У Гали был бог. Почему бы нет, раз у других он был? Галин – внимательный, слышащий. Он знал, что Галя есть. Вел с ней долгие разговоры, вступал в дискуссии, даже спорил иногда и всегда вежливо ждал, когда Галя наберется духа и скажет свое словечко или два.
Бог снился Гале. А почему бы и нет? Горячих шаров она не видела, но у нее было свое представление о боге.
Видела Галя, как будто лежит она на лебяжьей перине. Парит на легком пуху молодых лебедей. Видела, как крылья у нее вырастали – широкие, белые, чистые. На таких крыльях ничего не стоило подняться выше резеды, выше ястребов, выше соколов…
Всю жизнь она спала на ватном матрасе, но однажды кто-то при ней произнес – «лебяжья перина». А она услышала – слух у Гали был острый. Эти слова вошли в ее уши волшебным звукосочетанием – невесомыми буквами, парящими слогами. «Лебяжья перина», – повторяла Галя про себя, язык мягким пером касался неба, приходила чистая легкость. Галя представляла себе лебедей – как могла. С шеями гнутыми, как крючок на туалетной двери, длинными, как ручка половника.
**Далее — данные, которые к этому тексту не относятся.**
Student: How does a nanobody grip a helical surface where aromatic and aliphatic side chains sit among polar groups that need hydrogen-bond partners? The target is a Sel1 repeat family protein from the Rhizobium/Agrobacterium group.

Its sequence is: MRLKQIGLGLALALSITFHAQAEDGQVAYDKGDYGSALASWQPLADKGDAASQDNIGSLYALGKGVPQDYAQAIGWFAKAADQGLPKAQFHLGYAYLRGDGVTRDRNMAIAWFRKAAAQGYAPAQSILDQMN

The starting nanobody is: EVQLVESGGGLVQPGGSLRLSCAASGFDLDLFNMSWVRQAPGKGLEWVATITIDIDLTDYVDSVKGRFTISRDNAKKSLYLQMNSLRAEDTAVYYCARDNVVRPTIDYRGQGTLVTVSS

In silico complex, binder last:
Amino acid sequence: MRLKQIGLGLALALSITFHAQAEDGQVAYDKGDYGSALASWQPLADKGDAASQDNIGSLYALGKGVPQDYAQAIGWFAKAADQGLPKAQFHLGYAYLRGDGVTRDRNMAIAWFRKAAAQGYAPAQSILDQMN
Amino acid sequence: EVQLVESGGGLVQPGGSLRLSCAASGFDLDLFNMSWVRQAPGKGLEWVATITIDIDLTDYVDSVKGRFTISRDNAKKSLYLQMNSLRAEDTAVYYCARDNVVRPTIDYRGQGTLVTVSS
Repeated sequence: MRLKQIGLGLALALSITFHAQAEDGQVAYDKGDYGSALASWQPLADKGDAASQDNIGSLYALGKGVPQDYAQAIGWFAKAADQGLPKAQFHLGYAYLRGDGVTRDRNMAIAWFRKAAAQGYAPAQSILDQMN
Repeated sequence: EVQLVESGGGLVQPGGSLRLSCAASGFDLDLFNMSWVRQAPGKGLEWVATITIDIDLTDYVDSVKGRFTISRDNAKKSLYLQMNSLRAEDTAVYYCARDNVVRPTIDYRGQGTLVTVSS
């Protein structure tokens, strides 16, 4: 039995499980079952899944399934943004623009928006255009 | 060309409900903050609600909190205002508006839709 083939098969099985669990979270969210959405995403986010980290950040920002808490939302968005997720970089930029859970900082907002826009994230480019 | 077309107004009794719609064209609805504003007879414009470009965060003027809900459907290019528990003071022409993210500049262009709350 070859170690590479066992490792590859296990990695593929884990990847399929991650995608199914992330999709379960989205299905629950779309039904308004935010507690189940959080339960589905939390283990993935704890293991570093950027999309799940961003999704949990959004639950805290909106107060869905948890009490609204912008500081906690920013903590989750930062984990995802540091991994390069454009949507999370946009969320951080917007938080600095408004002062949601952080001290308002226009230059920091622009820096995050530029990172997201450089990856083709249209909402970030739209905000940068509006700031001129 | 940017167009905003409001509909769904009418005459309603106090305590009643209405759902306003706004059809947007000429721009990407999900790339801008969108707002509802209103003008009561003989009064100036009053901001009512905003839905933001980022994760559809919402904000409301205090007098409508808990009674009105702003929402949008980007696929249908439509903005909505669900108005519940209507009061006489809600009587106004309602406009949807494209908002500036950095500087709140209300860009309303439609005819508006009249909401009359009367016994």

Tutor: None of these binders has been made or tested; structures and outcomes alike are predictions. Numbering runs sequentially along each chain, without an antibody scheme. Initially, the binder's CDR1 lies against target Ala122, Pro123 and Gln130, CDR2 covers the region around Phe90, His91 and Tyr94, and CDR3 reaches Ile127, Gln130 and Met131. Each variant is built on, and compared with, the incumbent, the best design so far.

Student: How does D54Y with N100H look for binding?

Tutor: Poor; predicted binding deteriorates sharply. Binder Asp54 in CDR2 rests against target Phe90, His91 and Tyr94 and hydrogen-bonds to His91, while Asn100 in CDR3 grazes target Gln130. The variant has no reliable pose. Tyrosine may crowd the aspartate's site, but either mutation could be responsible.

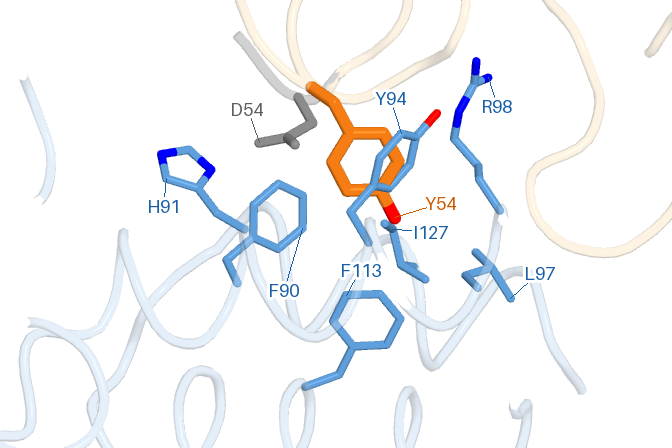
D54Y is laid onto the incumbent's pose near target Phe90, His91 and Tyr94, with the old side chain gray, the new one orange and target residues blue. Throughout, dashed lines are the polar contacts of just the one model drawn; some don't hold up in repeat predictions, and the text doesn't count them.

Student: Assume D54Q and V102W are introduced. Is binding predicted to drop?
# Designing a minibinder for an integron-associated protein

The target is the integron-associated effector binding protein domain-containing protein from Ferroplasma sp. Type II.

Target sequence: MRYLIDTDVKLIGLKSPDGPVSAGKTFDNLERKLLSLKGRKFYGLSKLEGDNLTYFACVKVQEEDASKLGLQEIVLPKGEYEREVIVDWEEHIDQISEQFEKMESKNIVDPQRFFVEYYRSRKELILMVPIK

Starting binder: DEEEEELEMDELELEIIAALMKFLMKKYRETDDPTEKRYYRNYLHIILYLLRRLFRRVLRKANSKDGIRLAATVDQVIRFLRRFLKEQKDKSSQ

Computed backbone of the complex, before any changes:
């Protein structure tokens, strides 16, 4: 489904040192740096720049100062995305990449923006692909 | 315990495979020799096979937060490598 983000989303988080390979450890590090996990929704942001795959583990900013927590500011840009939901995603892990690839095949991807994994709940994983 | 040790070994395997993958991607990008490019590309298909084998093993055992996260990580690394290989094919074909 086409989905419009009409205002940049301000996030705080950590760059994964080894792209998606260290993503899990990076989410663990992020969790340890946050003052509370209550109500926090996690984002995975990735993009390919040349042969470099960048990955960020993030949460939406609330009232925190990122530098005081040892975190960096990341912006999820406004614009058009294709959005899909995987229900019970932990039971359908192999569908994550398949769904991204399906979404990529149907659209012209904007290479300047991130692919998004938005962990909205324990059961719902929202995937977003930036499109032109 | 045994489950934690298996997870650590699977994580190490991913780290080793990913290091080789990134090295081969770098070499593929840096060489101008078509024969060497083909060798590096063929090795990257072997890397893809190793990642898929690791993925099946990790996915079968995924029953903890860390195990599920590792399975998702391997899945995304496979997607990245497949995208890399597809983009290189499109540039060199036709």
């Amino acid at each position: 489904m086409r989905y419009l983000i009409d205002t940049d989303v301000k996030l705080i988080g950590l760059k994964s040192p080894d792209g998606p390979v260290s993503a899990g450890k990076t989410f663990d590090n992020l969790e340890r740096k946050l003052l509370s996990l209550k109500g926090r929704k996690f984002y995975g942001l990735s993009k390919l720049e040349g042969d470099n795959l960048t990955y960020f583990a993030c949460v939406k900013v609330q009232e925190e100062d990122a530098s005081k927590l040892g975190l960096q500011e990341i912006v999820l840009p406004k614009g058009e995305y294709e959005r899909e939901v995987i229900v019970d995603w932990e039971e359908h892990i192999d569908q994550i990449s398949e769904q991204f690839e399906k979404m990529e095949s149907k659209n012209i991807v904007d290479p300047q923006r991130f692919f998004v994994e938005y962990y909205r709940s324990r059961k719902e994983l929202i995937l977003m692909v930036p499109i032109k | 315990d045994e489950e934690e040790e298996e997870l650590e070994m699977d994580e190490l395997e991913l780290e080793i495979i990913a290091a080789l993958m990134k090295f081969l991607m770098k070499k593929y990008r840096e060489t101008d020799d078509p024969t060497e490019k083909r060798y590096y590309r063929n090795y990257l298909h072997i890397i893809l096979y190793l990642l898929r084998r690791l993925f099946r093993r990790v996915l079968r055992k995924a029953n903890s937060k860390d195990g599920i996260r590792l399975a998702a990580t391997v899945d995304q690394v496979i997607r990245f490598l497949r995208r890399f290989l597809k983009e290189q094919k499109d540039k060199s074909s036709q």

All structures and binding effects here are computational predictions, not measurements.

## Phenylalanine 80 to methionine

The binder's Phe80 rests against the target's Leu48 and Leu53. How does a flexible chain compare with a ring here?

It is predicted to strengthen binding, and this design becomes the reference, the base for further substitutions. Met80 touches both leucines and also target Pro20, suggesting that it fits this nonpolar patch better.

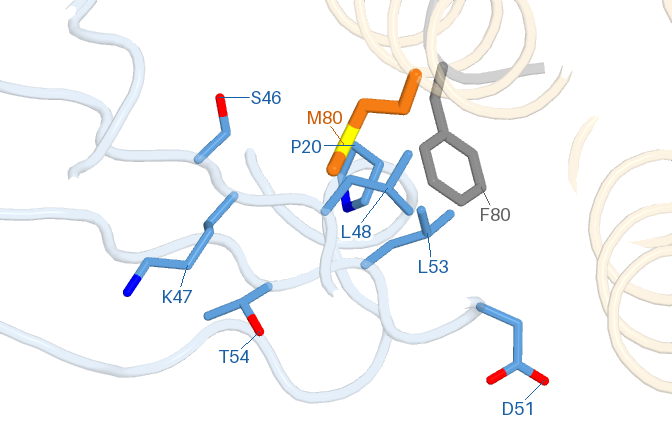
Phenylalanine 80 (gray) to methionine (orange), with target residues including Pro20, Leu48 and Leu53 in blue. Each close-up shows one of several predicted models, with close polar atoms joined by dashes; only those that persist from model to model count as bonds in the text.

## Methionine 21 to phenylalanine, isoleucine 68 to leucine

Какая-то странность случилась в жизни женщины, едва она родилась. Ее глаза были повреждены еще в чреве матери. Она появилась на свет с белесой пленкой, затянувшей зрачок одного глаза.
Так вот о странности.
Выйдя на свет, Галя встретилась взглядом с акушеркой. Потом Галю положили на грудь матери, и Галя с тех пор помнит то чувство – будто лежишь на лебяжьей перине. Однодневные младенцы ничего не помнят, но Галя помнила. Дальше она встретилась с матерью взглядом. И вот странность – мать не увидела ее…
С самого рождения Галю окружали зрячие – в роддоме и в детском доме. Но вот странность – они не замечали ее. Слепая Галя всех замечала, а ее – нет. Слепая – замечала. А зрячие – нет. Разве это не странно?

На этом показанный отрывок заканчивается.